Diagnostics and association of Alzheimer’s disease markers with metabolomic age.

Every cellular and metabolic process slows down with either regular chronological aging or induced accelerated aging by a chronic condition such as AD. In this aim, I propose to understand how the metabolites from cognitively normal subjects differ from the metabolites in AD subjects with a predicted model to calculate the brain metabolic age. To further validate my research, I plan on associating the predicted brain metabolic age to phenotypic data including MRI phenotypes, cognitive scores, plasma and CSF biomarkers. The bioenergetic rate of neurodegenerative brains have been reported to slow down at higher pace than regular brains mainly due to friction of oxidative and metabolic stress. My research wanted to understand how this metabolic stress can be used as a biomarker to AD progression by understanding how and which AD phenotypes the metabolic age associates with the best including MRI imaging phenotype, cognitive scores, CSF and plasma biomarkers. The significance of this study relies on training our model to predict the metabolic age on a dataset completely made of heathy subjects and predicting the metabolic age of subjects with AD on a different dataset. Such data crossover studies provide more insight on common factors of AD pathology. Furthermore, with longitudinal data and sex-based training, we hope to provide some insights on importance of metabolic changes in AD progression.

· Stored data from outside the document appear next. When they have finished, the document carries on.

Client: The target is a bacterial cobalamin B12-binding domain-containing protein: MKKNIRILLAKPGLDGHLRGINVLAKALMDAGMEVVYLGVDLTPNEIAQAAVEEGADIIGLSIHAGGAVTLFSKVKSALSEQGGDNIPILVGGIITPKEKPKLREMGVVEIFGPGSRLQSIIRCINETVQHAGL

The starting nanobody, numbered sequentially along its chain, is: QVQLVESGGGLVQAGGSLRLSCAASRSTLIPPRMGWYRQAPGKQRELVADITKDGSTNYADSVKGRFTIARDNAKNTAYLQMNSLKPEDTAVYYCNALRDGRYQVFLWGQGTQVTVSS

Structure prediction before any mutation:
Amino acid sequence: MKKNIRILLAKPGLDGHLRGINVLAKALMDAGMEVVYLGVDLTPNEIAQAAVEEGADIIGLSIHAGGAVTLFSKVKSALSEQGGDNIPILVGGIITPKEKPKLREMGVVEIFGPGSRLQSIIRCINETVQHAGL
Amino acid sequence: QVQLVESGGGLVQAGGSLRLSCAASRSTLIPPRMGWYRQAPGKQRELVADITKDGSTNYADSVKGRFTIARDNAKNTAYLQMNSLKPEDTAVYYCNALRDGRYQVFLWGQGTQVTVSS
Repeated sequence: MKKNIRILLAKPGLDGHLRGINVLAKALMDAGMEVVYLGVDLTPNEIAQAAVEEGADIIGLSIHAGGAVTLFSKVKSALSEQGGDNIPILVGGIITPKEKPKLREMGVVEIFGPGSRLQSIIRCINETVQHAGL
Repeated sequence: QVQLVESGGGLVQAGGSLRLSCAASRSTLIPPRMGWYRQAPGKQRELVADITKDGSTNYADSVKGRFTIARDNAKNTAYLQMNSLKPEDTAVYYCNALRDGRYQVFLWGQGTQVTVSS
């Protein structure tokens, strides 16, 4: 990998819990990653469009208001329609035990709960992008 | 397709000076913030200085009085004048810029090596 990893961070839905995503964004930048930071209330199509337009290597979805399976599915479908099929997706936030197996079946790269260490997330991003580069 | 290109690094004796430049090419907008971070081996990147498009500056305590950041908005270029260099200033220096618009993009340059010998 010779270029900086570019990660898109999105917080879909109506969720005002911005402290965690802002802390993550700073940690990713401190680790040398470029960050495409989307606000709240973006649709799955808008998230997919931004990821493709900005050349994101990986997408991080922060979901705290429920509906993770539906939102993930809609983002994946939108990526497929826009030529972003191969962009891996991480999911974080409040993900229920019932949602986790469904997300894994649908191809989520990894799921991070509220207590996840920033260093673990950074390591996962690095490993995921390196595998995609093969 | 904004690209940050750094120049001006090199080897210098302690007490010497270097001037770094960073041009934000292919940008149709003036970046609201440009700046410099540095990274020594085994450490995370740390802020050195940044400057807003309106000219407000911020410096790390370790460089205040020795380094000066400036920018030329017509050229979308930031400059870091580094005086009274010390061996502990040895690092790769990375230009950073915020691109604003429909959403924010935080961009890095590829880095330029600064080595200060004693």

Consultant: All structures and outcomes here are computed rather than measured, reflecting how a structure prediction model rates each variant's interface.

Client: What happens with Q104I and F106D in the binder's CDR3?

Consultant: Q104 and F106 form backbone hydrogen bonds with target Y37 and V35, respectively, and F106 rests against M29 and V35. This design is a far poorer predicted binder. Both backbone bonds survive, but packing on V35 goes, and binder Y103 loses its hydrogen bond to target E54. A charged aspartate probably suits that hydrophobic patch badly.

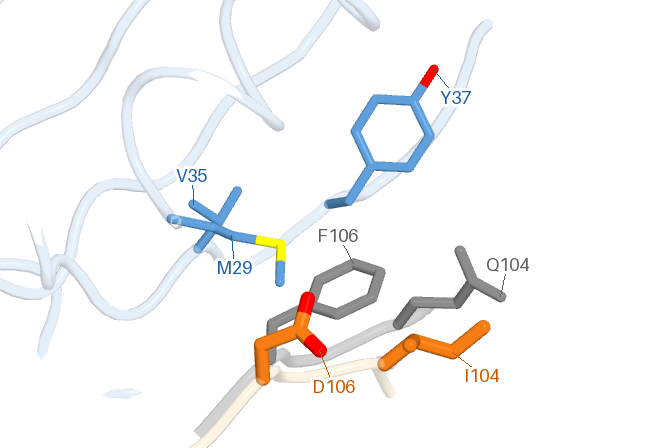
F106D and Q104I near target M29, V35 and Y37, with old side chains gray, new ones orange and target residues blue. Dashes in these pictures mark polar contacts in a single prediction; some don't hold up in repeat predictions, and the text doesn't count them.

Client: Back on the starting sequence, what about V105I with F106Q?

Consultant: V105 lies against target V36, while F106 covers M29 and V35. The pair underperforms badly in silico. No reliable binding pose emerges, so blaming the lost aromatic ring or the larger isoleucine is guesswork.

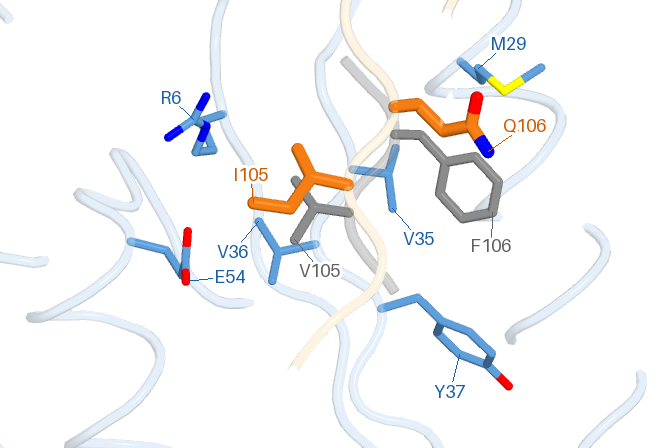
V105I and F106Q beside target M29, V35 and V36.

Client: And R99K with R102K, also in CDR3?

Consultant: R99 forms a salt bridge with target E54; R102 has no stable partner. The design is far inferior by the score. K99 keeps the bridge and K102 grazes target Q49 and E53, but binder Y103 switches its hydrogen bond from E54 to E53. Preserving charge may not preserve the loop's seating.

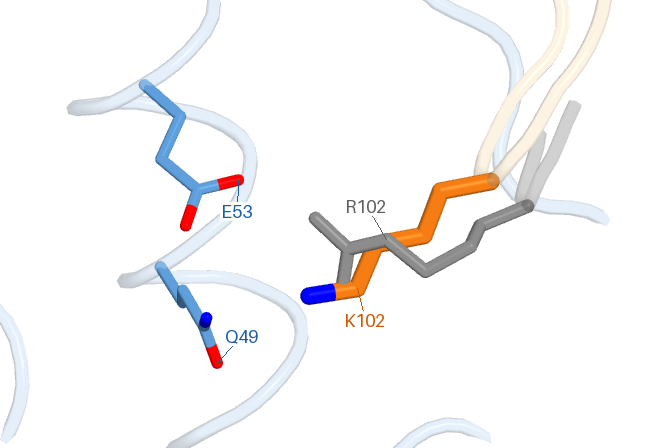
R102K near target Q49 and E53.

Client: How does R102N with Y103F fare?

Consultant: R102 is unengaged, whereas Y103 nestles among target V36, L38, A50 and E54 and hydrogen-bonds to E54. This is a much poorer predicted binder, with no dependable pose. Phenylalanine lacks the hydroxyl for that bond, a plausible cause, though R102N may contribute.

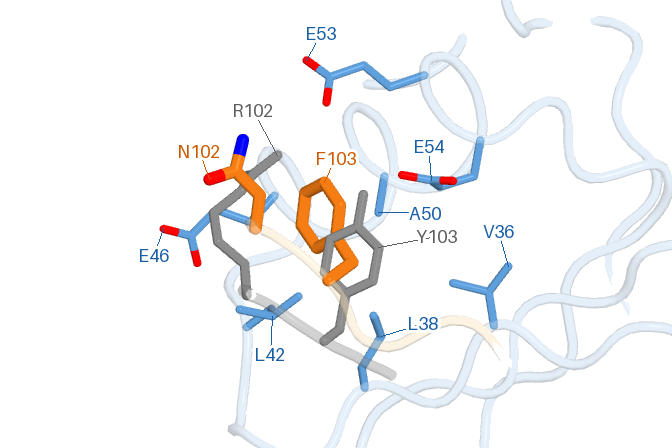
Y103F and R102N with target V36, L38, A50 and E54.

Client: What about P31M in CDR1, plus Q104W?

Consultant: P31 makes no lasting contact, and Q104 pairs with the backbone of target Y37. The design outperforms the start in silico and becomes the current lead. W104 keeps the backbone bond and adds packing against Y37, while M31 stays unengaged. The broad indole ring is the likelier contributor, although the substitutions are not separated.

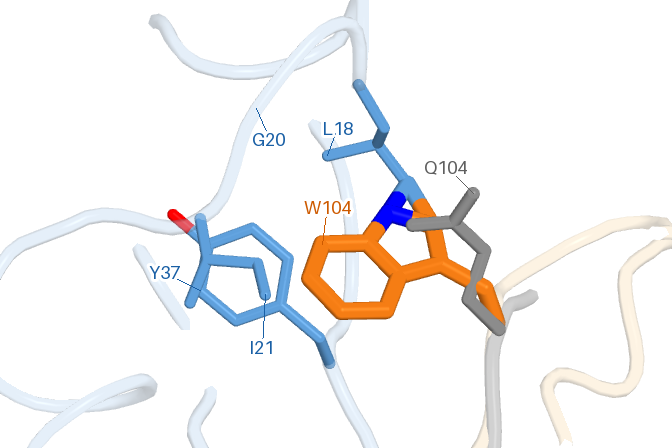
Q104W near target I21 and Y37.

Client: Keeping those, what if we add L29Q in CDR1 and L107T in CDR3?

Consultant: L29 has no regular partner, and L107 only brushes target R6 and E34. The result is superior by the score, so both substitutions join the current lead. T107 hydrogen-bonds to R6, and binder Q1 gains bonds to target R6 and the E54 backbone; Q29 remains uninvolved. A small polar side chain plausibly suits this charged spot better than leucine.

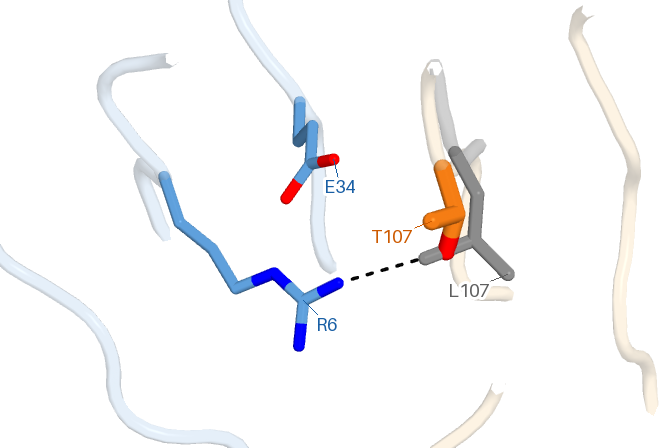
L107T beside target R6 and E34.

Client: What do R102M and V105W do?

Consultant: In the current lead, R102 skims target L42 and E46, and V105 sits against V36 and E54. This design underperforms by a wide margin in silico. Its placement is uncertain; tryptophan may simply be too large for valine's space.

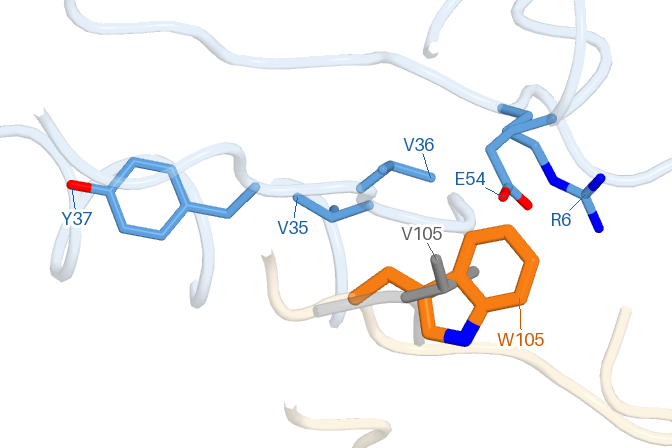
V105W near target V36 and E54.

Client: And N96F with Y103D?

Our pipeline of utilizing the healthy subjects of one dataset to investigate the AD subjects and along with the longitudinal effect of the same metabolic is one of a kind. Our novelty stands in our process with also training the model using all the metabolites and how well it transfers over to the AD dataset. We also performed one-of-a-kind study with validation the multi-omics biomarker phenotypes of AD in terms of imaging, cognitive, CSF and plasma with the same metabolic age with the covariates. This study can be set as a foundation for better exploration of the bioenergetics as biomarker from the metabolome and insights from this study can be used for early detection of AD with just the metabolomic data which can be extracted much easier compared to the expression sample of the brain.